───── THE INPUT ─────

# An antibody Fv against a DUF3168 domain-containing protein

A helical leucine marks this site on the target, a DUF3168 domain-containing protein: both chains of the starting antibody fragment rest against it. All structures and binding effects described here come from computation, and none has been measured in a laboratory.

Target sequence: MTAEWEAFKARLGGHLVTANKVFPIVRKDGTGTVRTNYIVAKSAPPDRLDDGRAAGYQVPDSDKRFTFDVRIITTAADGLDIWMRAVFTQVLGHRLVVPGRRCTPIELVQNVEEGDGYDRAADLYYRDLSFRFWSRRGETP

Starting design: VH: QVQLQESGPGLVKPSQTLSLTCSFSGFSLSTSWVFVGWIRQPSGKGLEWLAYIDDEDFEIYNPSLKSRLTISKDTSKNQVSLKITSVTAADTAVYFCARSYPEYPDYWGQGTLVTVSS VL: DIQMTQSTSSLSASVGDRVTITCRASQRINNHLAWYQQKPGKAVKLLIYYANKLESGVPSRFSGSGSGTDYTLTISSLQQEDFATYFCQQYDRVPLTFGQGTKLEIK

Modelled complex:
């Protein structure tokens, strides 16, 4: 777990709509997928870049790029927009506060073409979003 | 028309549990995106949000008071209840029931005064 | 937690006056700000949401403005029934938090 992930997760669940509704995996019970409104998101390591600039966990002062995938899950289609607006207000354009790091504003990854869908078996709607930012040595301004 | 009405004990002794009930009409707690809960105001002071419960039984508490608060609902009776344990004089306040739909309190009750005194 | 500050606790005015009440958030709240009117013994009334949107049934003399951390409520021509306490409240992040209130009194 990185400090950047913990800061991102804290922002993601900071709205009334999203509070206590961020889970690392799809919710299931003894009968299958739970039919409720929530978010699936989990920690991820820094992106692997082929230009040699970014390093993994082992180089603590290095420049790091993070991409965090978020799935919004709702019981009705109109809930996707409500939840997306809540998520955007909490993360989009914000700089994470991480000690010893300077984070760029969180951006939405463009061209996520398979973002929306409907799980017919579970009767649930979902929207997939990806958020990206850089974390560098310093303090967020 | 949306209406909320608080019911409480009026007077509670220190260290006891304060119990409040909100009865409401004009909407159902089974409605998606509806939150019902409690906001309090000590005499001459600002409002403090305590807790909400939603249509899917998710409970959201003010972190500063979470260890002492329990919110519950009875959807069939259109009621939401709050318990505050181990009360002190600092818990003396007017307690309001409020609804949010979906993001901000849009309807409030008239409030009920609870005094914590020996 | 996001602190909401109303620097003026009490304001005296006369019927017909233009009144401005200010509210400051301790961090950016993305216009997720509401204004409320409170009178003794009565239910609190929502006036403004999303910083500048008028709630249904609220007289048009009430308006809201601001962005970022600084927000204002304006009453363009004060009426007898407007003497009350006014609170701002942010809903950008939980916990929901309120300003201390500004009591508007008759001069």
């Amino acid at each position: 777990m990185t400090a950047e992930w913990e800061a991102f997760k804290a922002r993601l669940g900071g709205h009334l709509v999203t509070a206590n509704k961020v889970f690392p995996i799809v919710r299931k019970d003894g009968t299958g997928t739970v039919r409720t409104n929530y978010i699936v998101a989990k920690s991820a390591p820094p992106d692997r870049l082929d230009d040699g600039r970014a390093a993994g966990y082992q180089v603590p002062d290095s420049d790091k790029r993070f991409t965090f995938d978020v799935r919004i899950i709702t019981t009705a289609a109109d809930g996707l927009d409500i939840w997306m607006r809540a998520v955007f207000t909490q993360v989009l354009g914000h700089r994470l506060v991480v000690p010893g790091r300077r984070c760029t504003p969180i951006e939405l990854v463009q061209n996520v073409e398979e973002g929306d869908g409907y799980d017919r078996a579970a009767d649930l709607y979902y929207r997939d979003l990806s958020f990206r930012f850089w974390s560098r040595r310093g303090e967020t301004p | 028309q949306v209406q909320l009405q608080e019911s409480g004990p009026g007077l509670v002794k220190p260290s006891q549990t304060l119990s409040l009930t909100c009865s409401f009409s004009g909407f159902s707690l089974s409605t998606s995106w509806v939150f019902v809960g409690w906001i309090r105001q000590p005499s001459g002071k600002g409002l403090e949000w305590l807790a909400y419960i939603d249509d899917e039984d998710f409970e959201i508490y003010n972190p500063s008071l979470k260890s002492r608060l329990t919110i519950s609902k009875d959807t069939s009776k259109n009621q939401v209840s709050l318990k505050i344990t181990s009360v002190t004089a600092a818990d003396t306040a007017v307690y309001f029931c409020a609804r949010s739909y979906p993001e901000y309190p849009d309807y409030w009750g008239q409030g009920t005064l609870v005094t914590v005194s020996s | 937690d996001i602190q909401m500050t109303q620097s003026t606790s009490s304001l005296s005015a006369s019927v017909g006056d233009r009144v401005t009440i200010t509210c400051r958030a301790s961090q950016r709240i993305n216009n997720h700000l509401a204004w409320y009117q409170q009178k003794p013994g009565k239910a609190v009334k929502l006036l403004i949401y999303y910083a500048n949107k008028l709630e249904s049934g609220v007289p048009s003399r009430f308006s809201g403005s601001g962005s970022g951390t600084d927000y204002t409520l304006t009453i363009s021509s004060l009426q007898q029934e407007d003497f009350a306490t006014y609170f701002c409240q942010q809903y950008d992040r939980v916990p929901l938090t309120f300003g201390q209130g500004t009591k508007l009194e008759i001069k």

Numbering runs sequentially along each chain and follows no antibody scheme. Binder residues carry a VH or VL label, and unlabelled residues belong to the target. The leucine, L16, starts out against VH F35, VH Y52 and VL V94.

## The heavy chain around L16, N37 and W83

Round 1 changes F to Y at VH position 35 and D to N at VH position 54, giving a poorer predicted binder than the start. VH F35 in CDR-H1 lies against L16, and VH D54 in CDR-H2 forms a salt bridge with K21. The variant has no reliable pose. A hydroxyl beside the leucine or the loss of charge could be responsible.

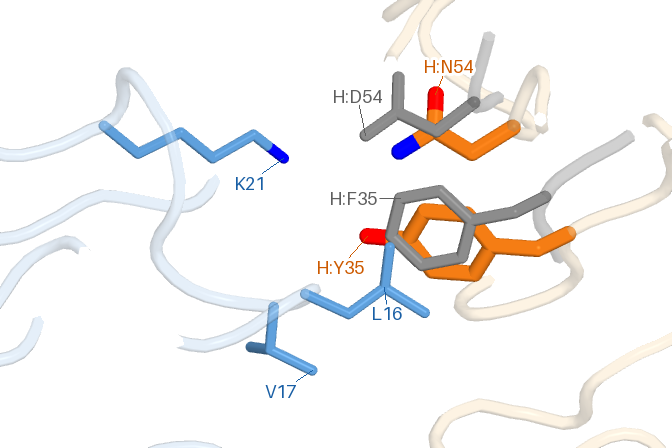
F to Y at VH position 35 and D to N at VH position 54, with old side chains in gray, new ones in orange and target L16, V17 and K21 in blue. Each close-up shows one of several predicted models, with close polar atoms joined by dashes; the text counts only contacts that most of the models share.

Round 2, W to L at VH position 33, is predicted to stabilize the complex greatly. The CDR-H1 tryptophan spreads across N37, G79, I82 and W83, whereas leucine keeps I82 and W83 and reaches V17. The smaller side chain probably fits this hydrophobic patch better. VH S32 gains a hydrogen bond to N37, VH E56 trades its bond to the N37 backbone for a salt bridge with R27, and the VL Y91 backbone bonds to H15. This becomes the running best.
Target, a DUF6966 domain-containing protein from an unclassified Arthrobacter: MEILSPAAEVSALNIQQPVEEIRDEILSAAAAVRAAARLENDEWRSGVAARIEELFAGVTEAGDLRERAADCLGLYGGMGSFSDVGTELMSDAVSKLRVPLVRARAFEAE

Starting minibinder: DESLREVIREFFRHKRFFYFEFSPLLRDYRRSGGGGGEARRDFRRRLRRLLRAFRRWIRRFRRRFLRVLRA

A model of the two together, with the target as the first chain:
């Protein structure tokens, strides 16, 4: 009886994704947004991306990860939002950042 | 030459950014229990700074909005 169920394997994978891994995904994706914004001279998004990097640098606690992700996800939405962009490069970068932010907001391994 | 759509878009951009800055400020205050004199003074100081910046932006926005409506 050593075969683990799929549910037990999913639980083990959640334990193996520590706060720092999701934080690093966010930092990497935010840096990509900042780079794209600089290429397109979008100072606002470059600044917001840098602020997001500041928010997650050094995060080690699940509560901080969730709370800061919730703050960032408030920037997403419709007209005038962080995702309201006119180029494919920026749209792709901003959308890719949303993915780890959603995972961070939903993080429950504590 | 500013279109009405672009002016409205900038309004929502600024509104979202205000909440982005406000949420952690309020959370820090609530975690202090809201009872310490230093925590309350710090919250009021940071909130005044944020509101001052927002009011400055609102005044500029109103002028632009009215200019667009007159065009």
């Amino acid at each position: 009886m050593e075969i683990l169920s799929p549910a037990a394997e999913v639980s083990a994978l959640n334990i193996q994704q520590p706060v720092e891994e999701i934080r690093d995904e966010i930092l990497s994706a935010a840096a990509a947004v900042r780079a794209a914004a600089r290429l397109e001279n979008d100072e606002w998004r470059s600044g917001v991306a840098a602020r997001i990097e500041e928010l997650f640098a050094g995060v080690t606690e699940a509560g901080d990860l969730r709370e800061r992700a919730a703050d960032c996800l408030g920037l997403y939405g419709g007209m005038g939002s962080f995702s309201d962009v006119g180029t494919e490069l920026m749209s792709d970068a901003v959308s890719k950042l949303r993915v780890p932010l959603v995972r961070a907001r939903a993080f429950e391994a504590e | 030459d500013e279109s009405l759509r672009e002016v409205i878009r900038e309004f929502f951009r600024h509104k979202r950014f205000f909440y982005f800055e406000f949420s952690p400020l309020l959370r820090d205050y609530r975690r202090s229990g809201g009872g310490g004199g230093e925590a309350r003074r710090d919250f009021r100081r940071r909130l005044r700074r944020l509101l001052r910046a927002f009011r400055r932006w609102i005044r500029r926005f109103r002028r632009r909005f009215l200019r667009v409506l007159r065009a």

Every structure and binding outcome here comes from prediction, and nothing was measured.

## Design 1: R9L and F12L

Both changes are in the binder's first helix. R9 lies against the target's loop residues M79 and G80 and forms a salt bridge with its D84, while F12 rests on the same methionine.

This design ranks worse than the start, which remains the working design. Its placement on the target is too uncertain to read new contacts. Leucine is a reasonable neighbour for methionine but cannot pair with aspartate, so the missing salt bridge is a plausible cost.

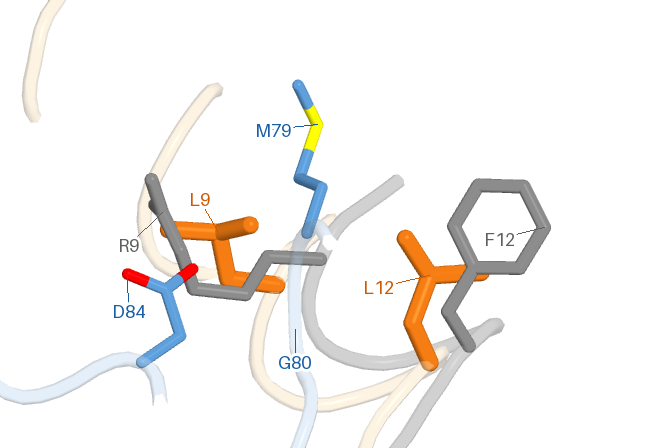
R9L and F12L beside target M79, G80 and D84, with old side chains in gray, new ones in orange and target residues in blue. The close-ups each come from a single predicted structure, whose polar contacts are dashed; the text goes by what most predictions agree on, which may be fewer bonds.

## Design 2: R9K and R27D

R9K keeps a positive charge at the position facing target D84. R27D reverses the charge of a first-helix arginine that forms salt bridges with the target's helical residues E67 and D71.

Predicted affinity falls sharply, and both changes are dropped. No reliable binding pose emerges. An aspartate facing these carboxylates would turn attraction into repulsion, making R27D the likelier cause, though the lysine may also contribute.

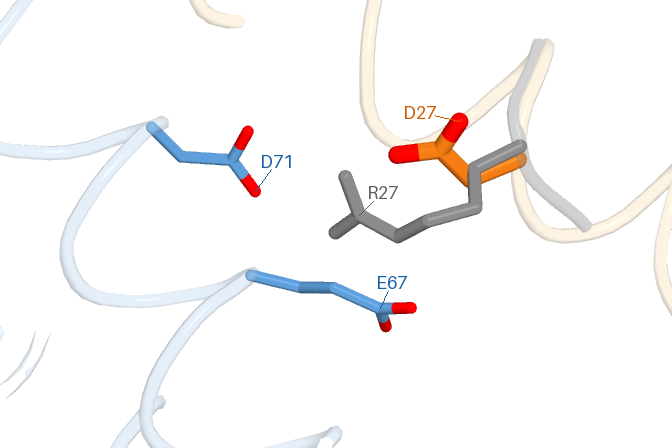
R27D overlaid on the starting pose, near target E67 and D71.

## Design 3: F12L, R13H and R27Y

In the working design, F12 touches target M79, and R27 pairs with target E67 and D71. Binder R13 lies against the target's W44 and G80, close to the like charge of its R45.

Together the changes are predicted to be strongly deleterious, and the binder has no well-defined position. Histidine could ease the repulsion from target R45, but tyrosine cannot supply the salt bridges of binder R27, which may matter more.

─────

All that belongs in the answer is the run of lines above from the line containing "## The heavy chain around L16, N37 and W83" through the line containing "Round 1 changes", exactly as written.

■ **EXPECTED ANSWER**:
## The heavy chain around L16, N37 and W83

Round 1 changes F to Y at VH position 35 and D to N at VH position 54, giving a poorer predicted binder than the start. VH F35 in CDR-H1 lies against L16, and VH D54 in CDR-H2 forms a salt bridge with K21. The variant has no reliable pose. A hydroxyl beside the leucine or the loss of charge could be responsible.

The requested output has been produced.